I closed my Etsy shop off for physical orders after Christmas which I determined after I realized that I could launch my site this year. This was another form of relief because Etsy was a failure for me, I mean a near dumpster fire. I had two friends of mine to buy from me which gave me hope to go on, on those occasions. Alas, I only made $136 over the year and considering all the other things I didn’t like about being on the platform full-time, it was time to re-evaluate.
The other day, I decided to test the waters again after being MIA for so long and I shared my launch day announcement to my personal social media. I had three people to congratulate me out of all the people who viewed my stories. Three. Everyone else just sorta watched there from the shadows. There were no shares or any additional fanfare, crickets. But you know, this time it didn’t hurt because I already knew.
All this was brought back to the surface in the time I spent scrolling down my personal feeds. It reminded me of all the times last year that I wanted to break down and cry my eyes out over my own failures. While getting lost in the eternal scroll, I started to feel myself getting sad again and at that moment, I started deep thinking (great combination, I know). This is where I realized how toxic it was for me to be so deeply invested in my previous circle. Its not that I just dump people who don’t support me, I know not everyone will. There are, however, people who put up the front of being supportive and that clearly isn’t good for my own mental health.
I currently am very grateful for the community that I’ve built and have continued to grow. I’m grateful for the makers on YouTube who discovered me and decided to feature me on their platforms. I’m grateful for the people who HAVE supported me in some shape, form, or fashion and continue to do so. Right now, I’m enjoying the new leg of my journey and appreciating the slow growth of my brand for what it is. I am aware that I have a blog scheduled in the future that’s similar to this one but, this is a topic that is dear to my heart.
The Moral of the Story:
1. I’m going to keep my distance from my personal social media. I’ve determined that its pretty bad for my mental health.
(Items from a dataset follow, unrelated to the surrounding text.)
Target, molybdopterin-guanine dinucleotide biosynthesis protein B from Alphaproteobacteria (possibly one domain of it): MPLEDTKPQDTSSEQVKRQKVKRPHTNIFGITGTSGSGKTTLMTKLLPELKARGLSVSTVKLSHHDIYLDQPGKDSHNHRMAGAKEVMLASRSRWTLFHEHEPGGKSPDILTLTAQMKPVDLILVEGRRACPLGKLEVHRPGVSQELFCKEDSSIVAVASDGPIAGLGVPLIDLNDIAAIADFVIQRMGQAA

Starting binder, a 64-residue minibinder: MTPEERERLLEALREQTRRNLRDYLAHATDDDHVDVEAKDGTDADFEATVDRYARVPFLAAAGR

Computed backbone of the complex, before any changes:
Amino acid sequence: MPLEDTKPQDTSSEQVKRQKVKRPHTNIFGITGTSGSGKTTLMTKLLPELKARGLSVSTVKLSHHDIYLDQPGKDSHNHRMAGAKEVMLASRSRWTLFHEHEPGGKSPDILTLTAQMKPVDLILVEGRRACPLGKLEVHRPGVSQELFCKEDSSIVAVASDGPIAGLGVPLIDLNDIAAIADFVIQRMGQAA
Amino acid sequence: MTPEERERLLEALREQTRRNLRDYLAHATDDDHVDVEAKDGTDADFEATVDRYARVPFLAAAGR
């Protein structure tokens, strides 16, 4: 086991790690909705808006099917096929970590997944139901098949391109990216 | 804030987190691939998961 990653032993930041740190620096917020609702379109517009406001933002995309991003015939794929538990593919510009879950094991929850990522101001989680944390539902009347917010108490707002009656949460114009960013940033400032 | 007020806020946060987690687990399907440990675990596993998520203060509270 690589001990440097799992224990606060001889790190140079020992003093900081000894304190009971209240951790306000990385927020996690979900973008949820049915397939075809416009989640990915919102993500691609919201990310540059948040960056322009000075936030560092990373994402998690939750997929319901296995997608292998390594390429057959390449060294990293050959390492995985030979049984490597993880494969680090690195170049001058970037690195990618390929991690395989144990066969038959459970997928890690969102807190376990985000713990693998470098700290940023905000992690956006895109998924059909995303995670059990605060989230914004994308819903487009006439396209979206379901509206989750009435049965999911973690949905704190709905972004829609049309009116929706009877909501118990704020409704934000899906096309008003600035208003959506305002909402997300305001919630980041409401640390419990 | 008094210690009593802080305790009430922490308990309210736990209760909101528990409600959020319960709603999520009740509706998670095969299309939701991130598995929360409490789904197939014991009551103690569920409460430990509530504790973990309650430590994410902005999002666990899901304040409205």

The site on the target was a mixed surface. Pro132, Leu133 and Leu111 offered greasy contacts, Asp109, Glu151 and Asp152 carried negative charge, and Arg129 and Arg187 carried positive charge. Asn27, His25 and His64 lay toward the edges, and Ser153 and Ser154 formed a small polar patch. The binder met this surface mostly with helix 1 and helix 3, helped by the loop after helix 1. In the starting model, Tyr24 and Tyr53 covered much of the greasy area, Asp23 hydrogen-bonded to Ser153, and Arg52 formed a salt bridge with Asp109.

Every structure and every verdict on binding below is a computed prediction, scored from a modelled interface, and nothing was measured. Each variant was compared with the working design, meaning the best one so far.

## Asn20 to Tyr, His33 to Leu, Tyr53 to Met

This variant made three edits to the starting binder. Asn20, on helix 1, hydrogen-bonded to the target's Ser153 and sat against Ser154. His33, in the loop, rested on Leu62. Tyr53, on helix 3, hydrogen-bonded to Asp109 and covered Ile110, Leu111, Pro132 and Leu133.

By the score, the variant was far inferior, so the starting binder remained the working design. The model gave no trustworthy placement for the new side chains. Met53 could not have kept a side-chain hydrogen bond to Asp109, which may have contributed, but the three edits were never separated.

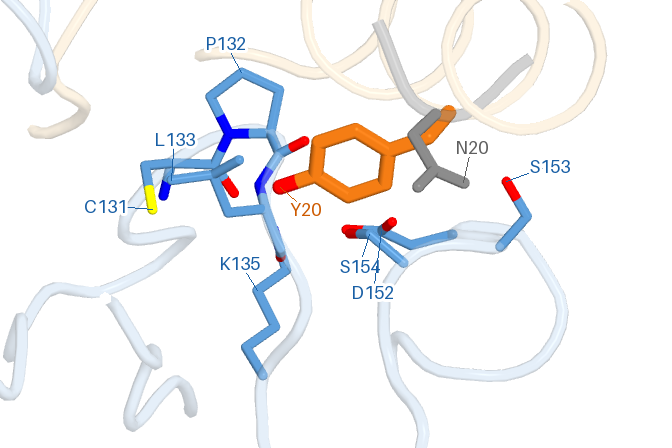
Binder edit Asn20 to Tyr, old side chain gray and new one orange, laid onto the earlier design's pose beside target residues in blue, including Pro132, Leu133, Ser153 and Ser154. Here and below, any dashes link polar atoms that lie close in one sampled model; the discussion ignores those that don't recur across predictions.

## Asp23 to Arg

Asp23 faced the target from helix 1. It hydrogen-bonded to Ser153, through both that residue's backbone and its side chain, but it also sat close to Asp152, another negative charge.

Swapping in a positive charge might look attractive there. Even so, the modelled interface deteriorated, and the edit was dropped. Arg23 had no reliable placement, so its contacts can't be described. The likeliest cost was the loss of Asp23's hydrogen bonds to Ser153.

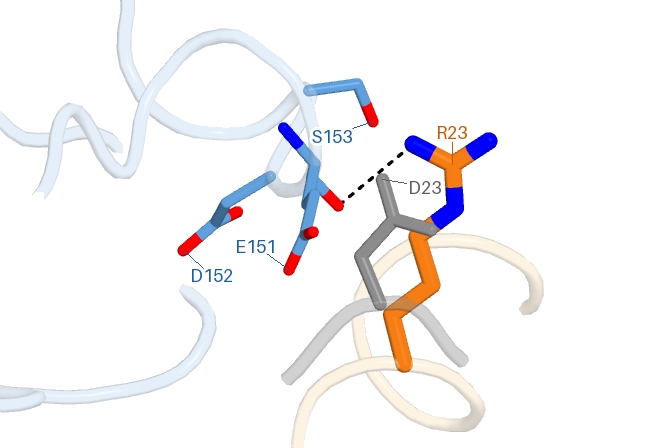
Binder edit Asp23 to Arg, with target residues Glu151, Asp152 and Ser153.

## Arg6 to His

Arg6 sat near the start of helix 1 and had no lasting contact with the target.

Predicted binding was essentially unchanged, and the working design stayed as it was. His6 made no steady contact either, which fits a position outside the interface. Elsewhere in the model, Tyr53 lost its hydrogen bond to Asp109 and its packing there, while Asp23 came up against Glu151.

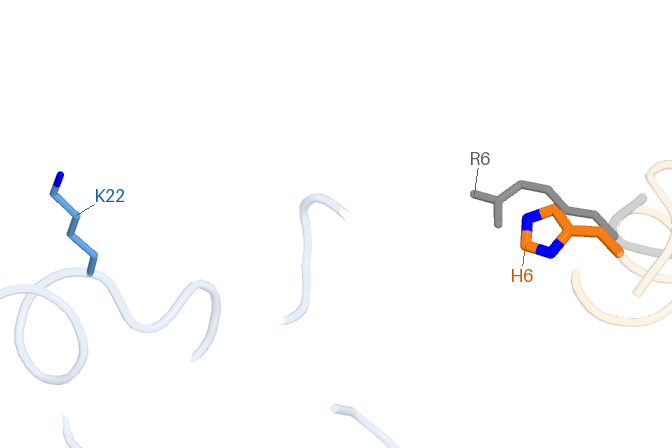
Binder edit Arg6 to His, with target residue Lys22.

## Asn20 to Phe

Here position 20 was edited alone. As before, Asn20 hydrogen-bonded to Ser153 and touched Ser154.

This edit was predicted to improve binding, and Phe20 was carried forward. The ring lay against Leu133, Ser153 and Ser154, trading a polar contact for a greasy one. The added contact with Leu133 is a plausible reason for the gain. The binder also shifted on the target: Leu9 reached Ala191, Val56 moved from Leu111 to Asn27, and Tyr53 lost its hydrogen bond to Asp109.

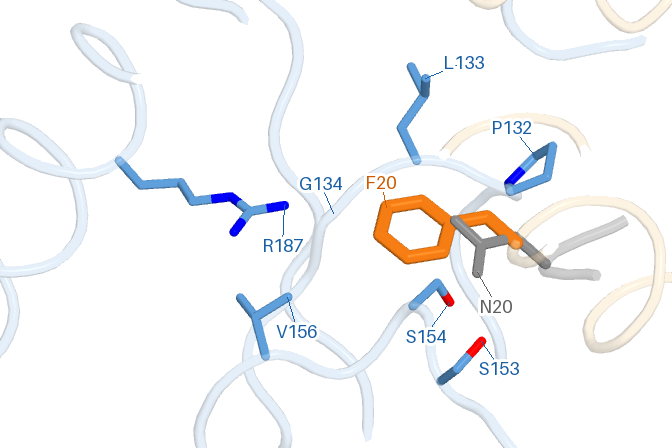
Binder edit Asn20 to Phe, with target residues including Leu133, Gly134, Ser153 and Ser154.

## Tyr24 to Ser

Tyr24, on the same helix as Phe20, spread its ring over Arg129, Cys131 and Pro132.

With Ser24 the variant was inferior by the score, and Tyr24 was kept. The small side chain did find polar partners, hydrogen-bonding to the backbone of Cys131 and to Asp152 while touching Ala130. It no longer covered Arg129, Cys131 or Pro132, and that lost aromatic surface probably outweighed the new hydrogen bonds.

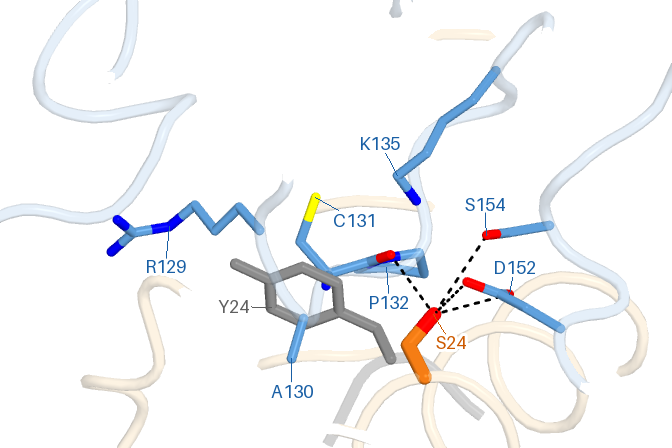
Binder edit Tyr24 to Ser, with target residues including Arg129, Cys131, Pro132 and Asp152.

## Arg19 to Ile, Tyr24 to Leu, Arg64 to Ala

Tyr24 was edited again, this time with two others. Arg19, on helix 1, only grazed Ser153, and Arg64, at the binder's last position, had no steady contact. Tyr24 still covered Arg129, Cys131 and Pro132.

2. Each era of my life so far has had a scripture as a prevailing theme. In this era it’s Philippians 4:13 – “I can do all things through Christ who strengtheneth me.” 2020 was also the year that I restrengthened my relationship with God after going through different ordeals and now more than ever, I lean on Him heavily in my choices and He always guides me through the storm.
3. To anyone reading this post and is feeling let down and hopeless by your endeavors. Sit down, breathe, pray, and keep going. I was at the end of my wits with tuition, other expenses, and failure. I wanted to quit because my hope was deferred but, right before I quit, things started to improve for me. Now I’m on my toward living my dream. Trust God and his plan for you and don’t let this world grind you into the dirt.
4. Trust what people SHOW you, not what they tell you. I’m very heavy on actions speaking louder than words and I think my story is a good lesson as to why you shouldn’t fall for pretty words.